**TASK GOAL:** From the data below, return only the lines from the one with "Prediction: They are" through the one with "Step 7. What", exact and inclusive, with pictures left out.

**DATA EXTRACT:**
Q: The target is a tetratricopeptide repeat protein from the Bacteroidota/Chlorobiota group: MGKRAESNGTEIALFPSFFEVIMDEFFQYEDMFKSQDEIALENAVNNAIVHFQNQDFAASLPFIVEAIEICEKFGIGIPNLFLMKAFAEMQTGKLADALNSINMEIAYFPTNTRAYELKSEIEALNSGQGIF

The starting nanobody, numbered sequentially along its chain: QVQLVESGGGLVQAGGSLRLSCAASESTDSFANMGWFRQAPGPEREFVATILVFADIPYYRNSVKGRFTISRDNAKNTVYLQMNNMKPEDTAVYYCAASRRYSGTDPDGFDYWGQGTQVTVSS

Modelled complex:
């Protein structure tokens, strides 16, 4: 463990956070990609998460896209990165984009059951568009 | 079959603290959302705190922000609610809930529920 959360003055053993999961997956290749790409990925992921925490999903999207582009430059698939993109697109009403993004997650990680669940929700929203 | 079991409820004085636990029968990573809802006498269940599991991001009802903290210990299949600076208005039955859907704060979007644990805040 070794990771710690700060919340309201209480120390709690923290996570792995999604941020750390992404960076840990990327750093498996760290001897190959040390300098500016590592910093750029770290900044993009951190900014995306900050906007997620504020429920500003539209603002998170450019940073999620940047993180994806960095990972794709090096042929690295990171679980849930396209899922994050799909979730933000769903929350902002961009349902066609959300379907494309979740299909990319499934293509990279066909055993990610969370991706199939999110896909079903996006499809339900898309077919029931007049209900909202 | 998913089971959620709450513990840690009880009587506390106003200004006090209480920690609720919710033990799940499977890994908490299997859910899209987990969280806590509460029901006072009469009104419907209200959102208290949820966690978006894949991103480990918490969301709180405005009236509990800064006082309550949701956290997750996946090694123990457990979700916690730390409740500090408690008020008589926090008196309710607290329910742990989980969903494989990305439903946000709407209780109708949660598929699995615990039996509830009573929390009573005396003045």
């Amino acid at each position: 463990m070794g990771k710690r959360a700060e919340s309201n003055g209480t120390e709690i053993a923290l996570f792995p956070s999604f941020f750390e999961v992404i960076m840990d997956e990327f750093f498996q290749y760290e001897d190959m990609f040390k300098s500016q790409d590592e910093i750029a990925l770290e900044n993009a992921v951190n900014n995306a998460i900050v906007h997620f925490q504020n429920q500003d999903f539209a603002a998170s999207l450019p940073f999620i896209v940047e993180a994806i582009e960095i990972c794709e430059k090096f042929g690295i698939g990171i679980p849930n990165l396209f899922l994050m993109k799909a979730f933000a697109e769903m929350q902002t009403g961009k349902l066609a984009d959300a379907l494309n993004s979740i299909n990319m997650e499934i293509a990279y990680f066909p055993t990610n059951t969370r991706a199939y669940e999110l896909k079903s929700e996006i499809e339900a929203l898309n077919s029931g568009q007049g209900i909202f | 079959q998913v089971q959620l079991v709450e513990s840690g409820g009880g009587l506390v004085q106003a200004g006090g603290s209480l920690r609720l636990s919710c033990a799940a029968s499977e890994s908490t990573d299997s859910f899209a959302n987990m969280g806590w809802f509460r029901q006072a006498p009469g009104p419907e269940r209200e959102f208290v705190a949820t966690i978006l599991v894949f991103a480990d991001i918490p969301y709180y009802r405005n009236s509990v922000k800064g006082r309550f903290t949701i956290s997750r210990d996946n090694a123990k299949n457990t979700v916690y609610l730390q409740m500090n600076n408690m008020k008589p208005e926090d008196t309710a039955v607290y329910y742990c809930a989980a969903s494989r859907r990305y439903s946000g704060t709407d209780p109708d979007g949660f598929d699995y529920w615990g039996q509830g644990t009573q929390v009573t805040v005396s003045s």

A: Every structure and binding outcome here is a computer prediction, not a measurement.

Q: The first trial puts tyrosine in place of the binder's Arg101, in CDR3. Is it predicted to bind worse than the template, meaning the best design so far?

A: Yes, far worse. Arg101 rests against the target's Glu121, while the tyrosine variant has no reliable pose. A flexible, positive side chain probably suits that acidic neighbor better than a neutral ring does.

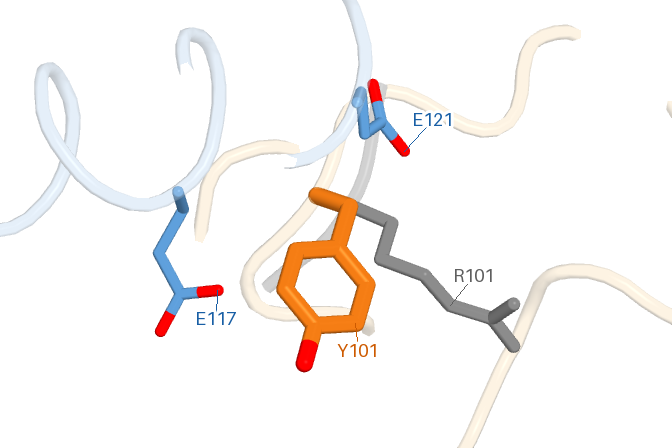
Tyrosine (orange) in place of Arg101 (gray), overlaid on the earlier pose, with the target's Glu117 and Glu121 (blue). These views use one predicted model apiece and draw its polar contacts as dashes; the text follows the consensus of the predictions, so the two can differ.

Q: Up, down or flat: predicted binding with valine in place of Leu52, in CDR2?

==

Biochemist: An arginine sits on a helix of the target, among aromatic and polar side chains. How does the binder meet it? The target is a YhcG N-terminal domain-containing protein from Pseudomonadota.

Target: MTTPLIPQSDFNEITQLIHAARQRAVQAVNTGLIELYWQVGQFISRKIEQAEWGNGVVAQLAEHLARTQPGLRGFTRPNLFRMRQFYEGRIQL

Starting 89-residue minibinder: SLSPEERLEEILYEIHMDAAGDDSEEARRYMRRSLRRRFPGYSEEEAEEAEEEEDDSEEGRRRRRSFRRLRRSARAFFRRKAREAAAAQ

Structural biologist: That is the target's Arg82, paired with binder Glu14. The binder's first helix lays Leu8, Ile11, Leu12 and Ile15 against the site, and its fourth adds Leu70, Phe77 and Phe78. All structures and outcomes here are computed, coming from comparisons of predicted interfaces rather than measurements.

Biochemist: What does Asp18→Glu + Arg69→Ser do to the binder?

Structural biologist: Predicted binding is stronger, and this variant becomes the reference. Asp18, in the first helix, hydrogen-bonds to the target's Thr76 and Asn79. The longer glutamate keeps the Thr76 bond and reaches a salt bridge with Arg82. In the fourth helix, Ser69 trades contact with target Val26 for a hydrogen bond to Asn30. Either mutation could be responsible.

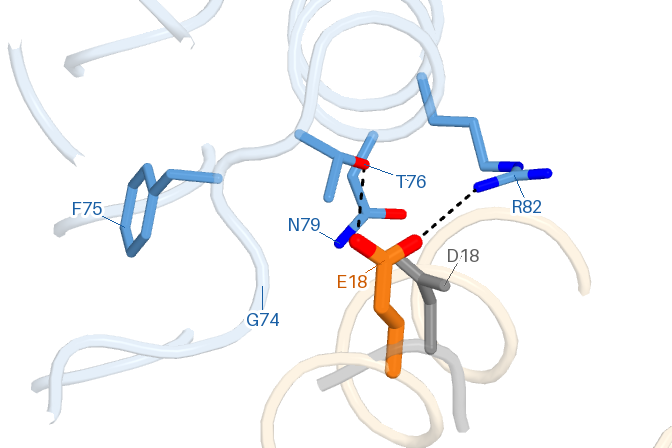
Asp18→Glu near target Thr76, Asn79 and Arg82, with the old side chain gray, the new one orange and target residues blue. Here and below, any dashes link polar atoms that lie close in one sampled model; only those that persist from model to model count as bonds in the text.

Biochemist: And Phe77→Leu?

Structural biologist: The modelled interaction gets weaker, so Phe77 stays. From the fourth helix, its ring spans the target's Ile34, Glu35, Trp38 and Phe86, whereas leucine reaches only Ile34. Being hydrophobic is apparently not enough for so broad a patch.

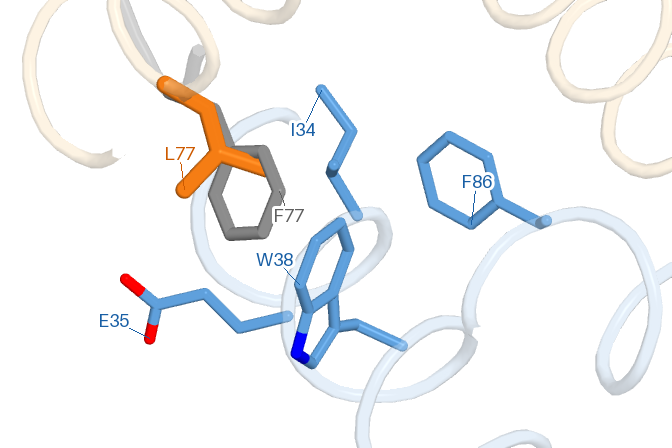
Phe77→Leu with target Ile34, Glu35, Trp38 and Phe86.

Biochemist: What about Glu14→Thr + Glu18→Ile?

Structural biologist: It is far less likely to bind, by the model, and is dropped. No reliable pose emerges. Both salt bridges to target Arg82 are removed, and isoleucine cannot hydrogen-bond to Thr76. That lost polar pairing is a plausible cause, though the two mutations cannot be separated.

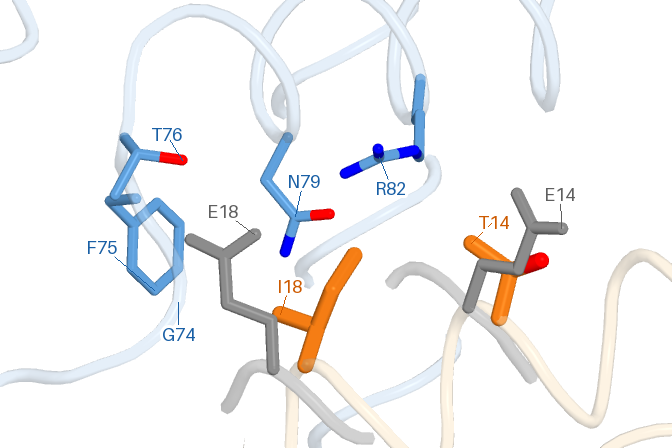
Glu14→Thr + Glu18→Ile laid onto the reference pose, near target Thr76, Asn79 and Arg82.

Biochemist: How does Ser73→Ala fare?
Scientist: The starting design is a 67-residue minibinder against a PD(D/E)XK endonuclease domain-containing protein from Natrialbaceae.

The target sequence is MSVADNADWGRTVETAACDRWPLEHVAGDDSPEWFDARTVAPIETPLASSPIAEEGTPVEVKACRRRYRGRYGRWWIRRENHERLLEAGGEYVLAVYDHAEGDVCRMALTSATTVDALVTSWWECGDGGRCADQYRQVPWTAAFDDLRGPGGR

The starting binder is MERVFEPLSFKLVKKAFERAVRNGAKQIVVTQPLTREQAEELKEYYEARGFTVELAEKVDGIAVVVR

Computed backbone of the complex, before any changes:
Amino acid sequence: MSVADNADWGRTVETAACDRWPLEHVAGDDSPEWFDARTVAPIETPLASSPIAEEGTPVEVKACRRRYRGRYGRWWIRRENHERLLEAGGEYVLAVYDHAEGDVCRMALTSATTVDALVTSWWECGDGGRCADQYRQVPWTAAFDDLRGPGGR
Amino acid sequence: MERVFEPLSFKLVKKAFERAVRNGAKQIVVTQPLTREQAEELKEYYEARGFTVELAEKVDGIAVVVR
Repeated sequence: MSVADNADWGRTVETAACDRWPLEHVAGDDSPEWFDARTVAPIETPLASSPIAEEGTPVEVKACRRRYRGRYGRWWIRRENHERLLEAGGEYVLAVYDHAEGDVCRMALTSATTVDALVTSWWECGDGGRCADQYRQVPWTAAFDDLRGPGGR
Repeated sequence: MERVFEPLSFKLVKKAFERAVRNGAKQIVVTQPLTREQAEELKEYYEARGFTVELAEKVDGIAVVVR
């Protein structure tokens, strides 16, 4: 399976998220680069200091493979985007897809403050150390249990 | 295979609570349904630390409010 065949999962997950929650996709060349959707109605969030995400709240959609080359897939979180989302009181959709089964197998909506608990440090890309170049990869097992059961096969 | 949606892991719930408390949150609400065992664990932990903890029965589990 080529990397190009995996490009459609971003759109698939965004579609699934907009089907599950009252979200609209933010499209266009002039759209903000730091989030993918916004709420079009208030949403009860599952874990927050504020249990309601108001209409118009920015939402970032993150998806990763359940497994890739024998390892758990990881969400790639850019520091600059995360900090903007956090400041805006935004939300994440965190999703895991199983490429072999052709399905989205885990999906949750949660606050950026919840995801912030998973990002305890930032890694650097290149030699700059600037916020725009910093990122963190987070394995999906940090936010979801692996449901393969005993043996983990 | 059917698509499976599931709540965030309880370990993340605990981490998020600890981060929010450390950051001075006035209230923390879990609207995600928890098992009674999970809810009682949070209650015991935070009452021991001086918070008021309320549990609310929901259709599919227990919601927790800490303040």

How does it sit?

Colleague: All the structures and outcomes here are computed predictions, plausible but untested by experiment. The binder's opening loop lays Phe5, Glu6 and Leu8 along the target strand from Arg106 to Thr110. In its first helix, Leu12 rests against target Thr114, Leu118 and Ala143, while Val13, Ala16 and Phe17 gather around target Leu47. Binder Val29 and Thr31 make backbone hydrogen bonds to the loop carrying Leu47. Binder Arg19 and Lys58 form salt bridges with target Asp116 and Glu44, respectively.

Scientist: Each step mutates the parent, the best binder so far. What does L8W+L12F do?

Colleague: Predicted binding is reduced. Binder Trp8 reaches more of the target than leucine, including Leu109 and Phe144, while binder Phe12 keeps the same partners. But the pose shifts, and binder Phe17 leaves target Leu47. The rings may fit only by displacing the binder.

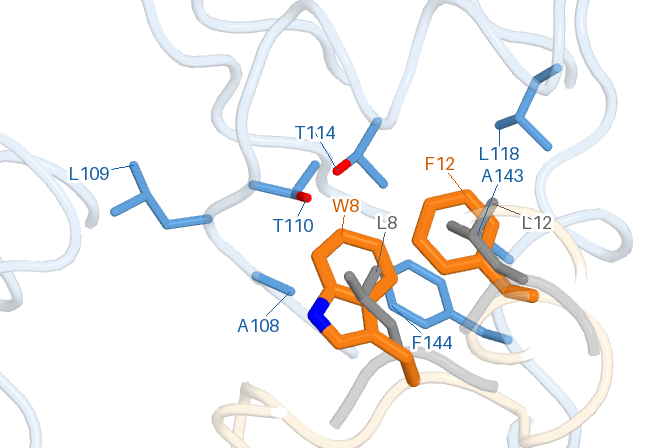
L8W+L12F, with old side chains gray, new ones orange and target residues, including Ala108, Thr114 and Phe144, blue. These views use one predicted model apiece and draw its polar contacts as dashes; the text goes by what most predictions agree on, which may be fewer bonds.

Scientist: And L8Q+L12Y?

--

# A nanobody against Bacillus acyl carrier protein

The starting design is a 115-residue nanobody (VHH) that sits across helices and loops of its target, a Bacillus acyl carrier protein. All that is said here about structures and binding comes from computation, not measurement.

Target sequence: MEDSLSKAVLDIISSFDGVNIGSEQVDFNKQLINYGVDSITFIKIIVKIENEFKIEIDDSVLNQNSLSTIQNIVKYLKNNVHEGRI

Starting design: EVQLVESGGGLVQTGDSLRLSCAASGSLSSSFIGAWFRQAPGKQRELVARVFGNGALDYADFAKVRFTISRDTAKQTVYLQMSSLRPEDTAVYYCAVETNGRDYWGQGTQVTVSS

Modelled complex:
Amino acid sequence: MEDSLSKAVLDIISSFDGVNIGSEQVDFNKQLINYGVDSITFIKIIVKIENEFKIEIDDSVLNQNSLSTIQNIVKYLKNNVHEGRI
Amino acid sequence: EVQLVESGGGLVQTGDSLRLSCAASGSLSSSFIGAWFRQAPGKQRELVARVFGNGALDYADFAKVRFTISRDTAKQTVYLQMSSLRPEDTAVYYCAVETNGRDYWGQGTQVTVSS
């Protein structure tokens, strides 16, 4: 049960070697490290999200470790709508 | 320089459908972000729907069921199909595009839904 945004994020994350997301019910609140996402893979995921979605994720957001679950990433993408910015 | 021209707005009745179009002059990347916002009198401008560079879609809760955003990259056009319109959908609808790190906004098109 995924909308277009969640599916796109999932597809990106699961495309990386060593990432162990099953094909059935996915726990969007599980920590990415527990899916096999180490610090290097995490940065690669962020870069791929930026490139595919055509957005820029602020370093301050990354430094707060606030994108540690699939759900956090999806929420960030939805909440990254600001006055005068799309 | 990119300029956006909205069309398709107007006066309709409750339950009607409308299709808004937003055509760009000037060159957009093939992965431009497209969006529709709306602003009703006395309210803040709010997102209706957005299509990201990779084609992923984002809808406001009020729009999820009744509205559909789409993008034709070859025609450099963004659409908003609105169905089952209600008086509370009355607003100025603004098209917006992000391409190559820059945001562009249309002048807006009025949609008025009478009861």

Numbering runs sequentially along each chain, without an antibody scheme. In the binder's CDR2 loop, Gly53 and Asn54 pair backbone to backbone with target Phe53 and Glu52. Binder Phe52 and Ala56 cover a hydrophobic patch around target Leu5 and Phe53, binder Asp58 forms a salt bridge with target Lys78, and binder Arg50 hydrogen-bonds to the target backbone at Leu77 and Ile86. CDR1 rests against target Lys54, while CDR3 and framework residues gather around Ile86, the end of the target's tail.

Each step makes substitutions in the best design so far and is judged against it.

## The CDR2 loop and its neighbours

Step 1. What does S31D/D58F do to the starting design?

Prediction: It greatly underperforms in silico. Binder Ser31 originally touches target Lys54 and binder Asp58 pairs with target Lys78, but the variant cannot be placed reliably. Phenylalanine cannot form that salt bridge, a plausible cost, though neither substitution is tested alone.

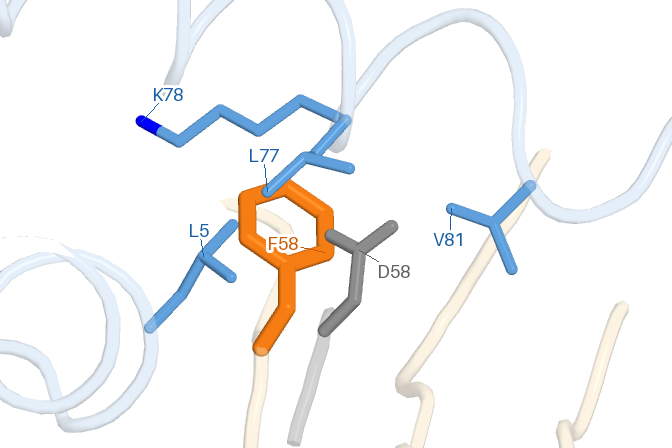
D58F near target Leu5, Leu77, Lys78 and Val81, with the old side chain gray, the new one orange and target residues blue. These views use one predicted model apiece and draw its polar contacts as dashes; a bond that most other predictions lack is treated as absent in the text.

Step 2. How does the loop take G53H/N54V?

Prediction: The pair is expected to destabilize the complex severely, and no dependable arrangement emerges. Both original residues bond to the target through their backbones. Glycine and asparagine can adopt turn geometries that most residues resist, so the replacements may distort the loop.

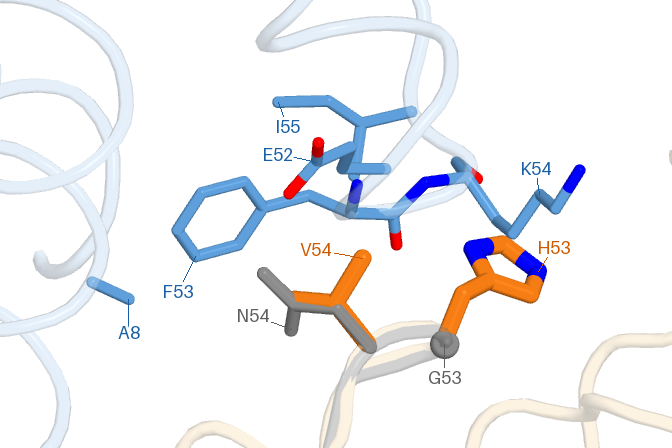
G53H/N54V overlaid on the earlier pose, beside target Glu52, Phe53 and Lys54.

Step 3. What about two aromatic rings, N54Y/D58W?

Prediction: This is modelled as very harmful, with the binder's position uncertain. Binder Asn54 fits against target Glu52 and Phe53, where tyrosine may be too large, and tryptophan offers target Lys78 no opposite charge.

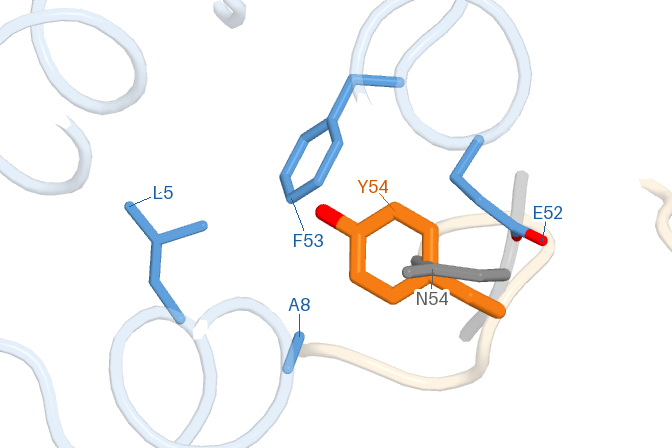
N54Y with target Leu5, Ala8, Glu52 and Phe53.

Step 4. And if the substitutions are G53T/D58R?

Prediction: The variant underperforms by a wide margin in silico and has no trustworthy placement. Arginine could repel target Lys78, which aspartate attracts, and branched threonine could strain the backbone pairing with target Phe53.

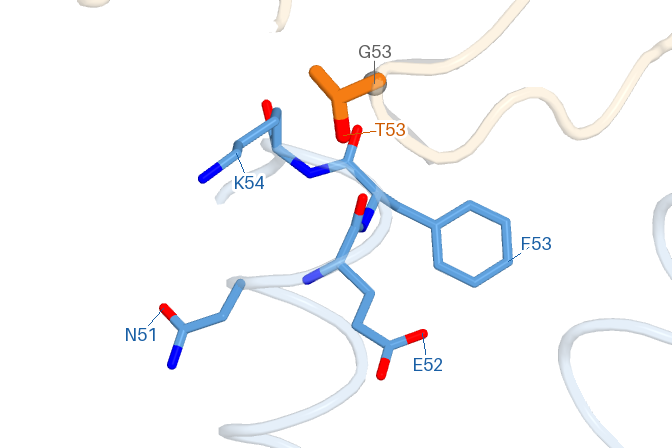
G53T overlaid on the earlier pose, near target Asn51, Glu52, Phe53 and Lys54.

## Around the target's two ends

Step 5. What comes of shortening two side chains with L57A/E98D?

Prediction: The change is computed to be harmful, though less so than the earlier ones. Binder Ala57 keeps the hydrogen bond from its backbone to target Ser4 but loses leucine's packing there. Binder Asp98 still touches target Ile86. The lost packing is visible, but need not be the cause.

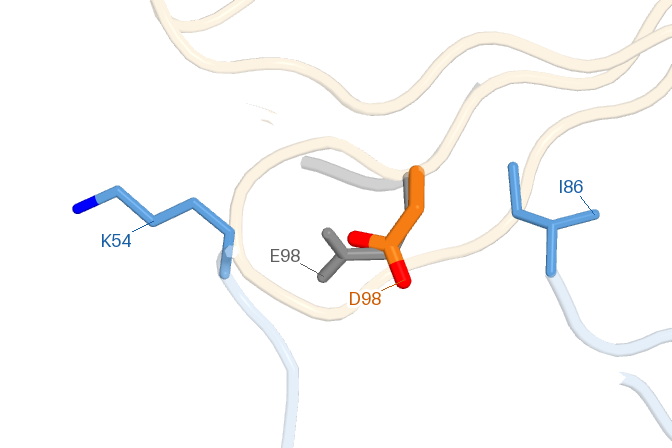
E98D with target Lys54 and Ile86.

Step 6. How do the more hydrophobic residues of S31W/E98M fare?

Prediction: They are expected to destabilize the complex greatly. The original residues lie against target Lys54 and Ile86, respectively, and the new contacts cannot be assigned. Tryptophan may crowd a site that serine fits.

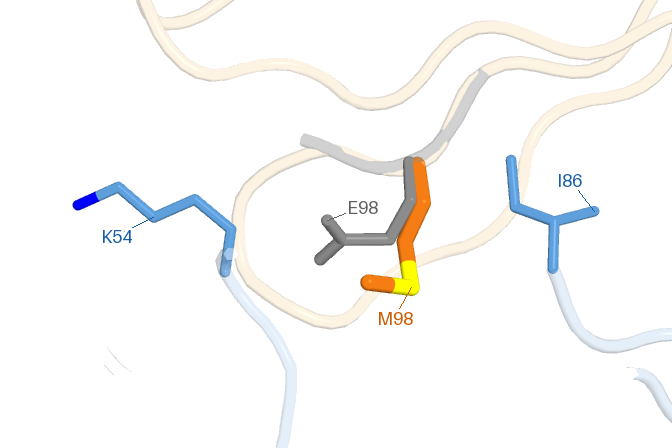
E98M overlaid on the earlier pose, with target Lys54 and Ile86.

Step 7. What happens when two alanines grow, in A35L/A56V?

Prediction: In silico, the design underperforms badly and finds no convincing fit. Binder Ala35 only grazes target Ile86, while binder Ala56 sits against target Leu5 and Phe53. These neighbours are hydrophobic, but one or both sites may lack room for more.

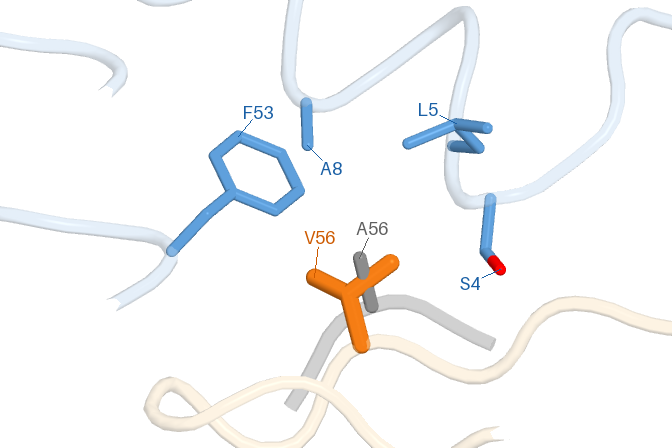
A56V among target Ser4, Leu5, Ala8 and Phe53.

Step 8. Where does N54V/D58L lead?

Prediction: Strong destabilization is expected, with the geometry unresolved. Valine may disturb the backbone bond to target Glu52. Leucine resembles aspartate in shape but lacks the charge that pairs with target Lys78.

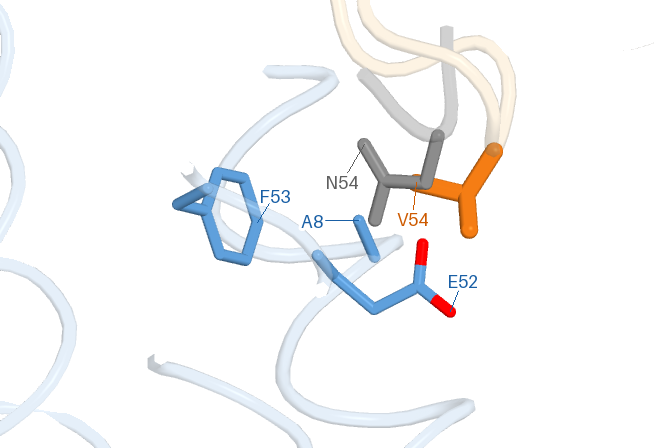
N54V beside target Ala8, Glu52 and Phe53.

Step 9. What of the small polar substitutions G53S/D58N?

**EXERCISE RESULT:**
Prediction: They are expected to destabilize the complex greatly. The original residues lie against target Lys54 and Ile86, respectively, and the new contacts cannot be assigned. Tryptophan may crowd a site that serine fits.

E98M overlaid on the earlier pose, with target Lys54 and Ile86.

Step 7. What happens when two alanines grow, in A35L/A56V?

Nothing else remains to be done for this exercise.